Go through the data and copy each line where the string "affinity" appears.

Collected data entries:
--
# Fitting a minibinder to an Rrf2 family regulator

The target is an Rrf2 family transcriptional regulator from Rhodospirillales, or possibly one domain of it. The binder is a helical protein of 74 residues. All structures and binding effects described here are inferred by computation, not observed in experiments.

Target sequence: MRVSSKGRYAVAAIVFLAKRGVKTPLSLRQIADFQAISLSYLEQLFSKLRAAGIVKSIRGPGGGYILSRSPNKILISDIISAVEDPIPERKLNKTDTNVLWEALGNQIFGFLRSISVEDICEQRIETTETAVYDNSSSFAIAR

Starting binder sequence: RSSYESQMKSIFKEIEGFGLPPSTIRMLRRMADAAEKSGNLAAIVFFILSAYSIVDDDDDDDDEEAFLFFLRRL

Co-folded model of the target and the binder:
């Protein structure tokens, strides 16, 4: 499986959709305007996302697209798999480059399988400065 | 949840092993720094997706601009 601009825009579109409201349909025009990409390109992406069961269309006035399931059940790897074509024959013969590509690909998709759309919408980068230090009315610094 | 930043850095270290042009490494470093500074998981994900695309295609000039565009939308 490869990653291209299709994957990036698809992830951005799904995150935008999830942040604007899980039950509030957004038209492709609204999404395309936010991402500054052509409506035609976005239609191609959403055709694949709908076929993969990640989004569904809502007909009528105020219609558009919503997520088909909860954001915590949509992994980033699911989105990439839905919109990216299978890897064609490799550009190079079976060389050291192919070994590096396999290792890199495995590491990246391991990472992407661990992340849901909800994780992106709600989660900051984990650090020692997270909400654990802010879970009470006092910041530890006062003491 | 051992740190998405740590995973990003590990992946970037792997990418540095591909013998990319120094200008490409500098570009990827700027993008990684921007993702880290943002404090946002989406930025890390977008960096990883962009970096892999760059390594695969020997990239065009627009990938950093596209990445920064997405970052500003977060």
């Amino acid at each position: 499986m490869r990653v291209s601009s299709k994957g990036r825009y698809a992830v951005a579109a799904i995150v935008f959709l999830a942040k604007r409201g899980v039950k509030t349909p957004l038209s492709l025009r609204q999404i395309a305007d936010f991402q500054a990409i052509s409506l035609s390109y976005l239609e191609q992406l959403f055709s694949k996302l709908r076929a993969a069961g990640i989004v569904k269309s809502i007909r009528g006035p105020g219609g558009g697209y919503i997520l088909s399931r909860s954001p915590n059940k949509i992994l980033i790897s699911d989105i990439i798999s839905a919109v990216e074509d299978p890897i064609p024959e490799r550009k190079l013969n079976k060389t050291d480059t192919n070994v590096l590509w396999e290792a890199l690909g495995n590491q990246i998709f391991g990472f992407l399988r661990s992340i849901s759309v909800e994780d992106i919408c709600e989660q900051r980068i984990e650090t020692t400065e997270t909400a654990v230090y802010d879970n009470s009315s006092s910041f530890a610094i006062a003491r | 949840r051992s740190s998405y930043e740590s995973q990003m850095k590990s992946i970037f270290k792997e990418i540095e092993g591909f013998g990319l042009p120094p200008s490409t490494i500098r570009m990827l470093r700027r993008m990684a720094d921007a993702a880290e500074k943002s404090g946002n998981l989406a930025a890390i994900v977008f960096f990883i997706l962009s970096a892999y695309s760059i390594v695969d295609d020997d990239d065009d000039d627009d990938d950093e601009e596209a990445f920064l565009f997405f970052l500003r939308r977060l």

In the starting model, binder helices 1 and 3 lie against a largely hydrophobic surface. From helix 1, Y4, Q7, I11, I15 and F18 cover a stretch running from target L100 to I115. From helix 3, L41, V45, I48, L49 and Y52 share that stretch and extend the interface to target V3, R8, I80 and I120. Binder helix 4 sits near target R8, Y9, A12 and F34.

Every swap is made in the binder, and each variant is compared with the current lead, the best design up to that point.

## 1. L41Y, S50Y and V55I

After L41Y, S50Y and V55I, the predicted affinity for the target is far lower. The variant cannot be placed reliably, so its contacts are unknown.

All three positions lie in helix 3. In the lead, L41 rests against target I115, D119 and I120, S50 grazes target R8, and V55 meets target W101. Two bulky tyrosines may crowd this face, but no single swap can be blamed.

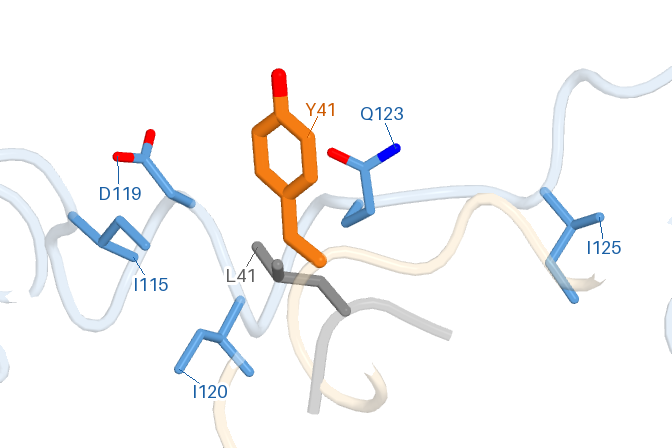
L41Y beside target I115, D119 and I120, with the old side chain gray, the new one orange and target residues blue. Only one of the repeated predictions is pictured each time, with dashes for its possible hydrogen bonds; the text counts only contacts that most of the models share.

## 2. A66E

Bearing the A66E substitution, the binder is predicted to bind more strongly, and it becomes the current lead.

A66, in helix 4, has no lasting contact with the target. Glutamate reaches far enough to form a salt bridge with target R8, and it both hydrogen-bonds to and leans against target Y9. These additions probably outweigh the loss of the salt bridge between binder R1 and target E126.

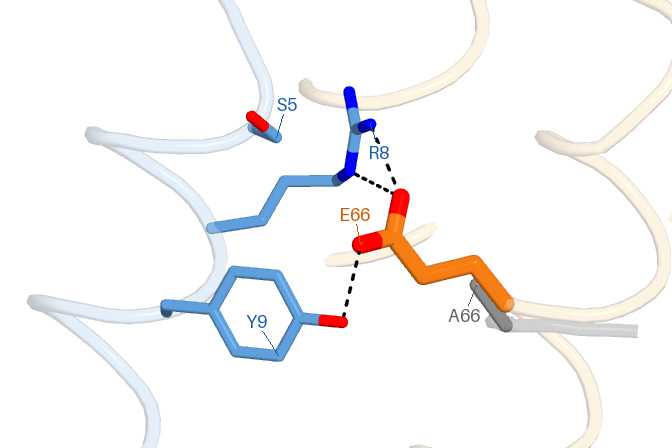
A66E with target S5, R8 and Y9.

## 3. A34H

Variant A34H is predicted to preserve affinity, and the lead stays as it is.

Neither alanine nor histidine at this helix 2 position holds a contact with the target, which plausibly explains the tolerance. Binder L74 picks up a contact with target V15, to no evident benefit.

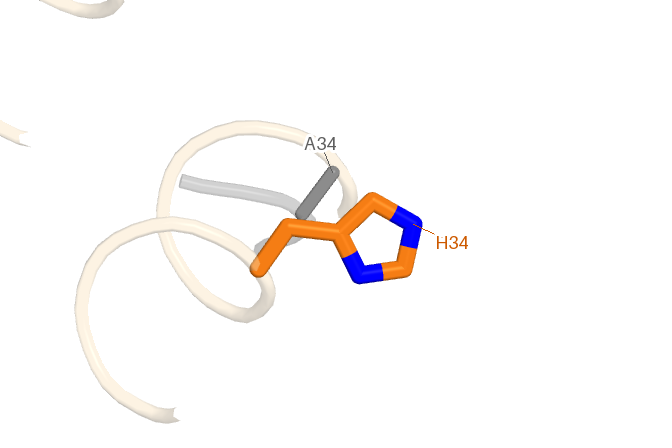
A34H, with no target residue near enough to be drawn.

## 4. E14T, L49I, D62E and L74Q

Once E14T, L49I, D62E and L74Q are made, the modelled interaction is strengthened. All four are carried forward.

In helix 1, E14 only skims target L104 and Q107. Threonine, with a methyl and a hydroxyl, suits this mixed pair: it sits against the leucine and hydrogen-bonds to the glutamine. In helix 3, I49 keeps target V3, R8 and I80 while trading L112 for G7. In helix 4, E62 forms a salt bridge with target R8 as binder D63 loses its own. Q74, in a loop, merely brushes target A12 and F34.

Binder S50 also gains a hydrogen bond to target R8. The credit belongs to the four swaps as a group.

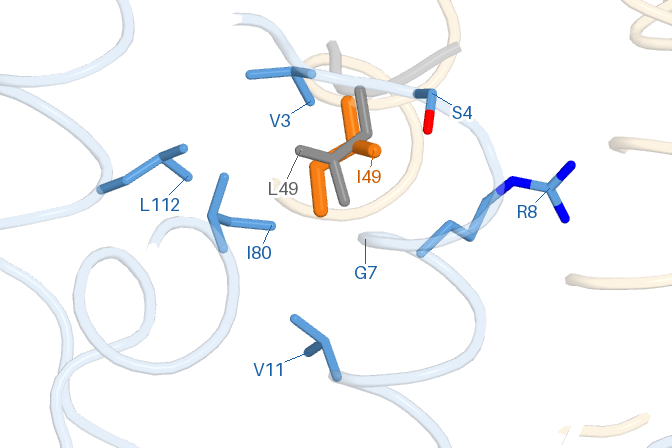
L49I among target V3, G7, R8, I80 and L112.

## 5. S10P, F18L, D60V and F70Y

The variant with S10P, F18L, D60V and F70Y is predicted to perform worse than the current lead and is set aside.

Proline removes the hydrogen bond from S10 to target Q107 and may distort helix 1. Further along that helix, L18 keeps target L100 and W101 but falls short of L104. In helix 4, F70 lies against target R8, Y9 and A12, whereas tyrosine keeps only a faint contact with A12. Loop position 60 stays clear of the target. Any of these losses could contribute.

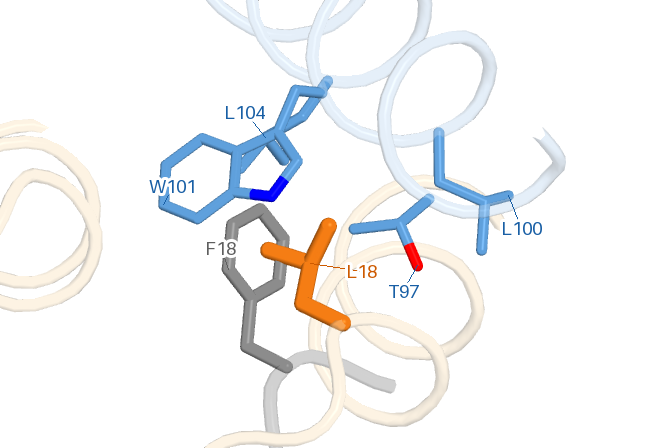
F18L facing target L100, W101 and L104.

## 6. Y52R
--
**Task output**
After L41Y, S50Y and V55I, the predicted affinity for the target is far lower. The variant cannot be placed reliably, so its contacts are unknown.
Variant A34H is predicted to preserve affinity, and the lead stays as it is.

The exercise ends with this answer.